### Exercise inputs
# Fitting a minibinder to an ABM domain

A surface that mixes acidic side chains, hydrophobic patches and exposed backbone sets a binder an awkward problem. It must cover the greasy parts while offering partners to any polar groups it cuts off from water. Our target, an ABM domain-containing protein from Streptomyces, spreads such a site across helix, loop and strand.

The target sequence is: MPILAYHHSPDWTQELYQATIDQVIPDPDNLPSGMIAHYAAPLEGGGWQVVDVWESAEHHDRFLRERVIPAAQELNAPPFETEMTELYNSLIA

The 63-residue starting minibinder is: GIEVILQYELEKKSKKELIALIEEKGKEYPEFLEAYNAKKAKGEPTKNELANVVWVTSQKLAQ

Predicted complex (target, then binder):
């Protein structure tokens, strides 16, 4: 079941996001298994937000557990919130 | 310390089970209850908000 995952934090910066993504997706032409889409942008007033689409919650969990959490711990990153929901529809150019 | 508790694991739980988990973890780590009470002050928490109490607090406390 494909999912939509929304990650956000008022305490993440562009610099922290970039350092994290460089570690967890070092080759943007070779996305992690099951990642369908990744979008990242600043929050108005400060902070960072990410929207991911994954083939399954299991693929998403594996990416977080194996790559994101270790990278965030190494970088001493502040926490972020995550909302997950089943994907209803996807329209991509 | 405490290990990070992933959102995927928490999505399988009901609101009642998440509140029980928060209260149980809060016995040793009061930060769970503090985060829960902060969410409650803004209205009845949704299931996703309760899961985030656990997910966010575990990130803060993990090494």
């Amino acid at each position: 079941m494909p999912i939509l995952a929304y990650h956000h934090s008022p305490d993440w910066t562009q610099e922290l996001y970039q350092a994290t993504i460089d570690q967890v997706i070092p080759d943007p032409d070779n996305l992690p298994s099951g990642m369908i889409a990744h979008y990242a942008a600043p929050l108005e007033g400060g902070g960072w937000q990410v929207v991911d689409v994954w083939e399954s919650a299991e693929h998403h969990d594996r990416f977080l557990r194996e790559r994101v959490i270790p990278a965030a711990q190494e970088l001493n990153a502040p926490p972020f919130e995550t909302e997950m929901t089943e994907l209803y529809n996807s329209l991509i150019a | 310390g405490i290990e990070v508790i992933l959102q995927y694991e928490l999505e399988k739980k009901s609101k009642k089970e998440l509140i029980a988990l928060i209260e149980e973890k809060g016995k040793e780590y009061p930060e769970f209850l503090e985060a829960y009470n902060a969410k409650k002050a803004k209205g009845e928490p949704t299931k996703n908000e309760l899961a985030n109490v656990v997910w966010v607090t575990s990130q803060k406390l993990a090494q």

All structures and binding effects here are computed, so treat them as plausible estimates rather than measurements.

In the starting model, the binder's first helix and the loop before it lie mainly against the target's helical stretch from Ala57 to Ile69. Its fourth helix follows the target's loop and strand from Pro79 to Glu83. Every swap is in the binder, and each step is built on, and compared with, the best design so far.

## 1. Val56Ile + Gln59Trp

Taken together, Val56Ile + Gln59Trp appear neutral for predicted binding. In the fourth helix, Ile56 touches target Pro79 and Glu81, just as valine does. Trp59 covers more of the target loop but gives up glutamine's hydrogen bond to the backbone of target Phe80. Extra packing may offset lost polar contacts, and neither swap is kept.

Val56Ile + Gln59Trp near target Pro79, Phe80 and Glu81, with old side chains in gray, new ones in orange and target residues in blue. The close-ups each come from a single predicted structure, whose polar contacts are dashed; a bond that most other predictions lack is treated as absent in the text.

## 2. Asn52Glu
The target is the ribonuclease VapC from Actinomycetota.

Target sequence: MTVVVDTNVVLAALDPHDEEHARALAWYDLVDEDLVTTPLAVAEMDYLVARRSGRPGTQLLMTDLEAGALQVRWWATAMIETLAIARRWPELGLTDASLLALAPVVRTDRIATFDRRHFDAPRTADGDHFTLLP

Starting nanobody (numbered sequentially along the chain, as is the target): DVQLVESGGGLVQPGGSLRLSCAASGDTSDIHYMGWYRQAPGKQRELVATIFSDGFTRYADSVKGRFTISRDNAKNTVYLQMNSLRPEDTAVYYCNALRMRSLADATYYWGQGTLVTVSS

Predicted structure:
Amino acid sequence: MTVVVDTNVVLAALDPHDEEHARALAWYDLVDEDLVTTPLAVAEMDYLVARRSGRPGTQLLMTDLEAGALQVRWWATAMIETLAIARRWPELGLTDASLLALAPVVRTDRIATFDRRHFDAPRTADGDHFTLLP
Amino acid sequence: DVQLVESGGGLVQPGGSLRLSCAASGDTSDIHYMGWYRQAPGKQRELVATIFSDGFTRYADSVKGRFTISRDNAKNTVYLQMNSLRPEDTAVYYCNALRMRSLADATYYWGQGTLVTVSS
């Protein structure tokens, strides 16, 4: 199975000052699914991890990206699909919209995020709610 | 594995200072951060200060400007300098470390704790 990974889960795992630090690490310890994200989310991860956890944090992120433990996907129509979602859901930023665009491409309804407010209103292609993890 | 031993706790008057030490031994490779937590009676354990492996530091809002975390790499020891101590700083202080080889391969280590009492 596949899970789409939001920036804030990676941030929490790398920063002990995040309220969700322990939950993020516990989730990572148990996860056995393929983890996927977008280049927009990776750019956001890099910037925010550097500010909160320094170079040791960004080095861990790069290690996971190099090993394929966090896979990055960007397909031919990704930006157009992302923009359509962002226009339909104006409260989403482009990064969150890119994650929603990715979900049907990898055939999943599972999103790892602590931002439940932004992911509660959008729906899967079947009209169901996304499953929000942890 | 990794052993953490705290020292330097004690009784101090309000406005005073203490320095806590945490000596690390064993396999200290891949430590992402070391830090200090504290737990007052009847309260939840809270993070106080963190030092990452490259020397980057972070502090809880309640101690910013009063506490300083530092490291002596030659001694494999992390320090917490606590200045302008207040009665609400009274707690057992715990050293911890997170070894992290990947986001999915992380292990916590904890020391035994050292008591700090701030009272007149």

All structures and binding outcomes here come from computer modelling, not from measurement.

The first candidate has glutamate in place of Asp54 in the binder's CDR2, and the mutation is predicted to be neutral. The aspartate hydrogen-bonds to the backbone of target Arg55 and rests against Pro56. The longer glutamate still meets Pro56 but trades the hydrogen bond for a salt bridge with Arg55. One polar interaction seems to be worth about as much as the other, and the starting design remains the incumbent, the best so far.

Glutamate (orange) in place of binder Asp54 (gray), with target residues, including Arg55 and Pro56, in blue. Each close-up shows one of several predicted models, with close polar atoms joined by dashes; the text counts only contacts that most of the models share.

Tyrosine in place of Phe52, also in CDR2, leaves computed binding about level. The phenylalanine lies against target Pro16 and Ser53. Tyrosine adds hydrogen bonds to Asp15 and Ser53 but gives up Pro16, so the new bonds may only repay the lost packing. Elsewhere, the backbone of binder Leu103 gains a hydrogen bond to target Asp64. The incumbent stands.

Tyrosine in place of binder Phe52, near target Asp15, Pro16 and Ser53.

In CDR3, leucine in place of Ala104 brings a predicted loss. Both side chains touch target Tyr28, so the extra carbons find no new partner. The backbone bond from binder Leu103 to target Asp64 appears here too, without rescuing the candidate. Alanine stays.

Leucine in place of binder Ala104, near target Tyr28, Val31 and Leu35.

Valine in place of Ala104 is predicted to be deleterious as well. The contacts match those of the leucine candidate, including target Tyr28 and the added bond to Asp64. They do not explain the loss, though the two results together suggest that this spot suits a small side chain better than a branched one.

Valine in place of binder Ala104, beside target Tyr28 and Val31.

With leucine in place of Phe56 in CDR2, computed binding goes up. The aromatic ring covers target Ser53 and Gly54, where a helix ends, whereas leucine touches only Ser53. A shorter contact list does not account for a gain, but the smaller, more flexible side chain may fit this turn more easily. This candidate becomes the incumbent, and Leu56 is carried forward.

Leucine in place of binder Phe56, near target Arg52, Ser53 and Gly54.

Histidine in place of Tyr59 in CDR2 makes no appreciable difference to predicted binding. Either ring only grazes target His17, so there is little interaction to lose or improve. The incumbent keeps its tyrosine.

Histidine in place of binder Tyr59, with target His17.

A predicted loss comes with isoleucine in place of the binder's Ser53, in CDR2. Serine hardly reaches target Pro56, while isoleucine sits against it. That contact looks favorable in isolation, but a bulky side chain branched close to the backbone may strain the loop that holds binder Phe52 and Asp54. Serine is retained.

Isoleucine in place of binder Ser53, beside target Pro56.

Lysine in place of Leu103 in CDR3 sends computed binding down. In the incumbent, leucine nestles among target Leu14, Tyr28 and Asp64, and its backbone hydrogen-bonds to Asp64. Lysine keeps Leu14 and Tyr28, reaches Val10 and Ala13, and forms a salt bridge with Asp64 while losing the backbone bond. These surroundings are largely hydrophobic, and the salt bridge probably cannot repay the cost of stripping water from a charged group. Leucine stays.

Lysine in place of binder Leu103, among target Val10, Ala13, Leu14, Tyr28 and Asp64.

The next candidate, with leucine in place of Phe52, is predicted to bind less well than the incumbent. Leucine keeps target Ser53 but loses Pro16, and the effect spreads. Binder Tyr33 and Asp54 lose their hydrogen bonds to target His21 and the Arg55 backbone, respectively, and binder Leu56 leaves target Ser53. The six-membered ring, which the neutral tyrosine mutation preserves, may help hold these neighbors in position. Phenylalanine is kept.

### What the task asks
For the lines above, output exactly those from the line containing "Isoleucine in place of binder" through the line containing "Lysine in place of binder", and skip the others.

### Exercise result
Isoleucine in place of binder Ser53, beside target Pro56.

Lysine in place of Leu103 in CDR3 sends computed binding down. In the incumbent, leucine nestles among target Leu14, Tyr28 and Asp64, and its backbone hydrogen-bonds to Asp64. Lysine keeps Leu14 and Tyr28, reaches Val10 and Ala13, and forms a salt bridge with Asp64 while losing the backbone bond. These surroundings are largely hydrophobic, and the salt bridge probably cannot repay the cost of stripping water from a charged group. Leucine stays.

Lysine in place of binder Leu103, among target Val10, Ala13, Leu14, Tyr28 and Asp64.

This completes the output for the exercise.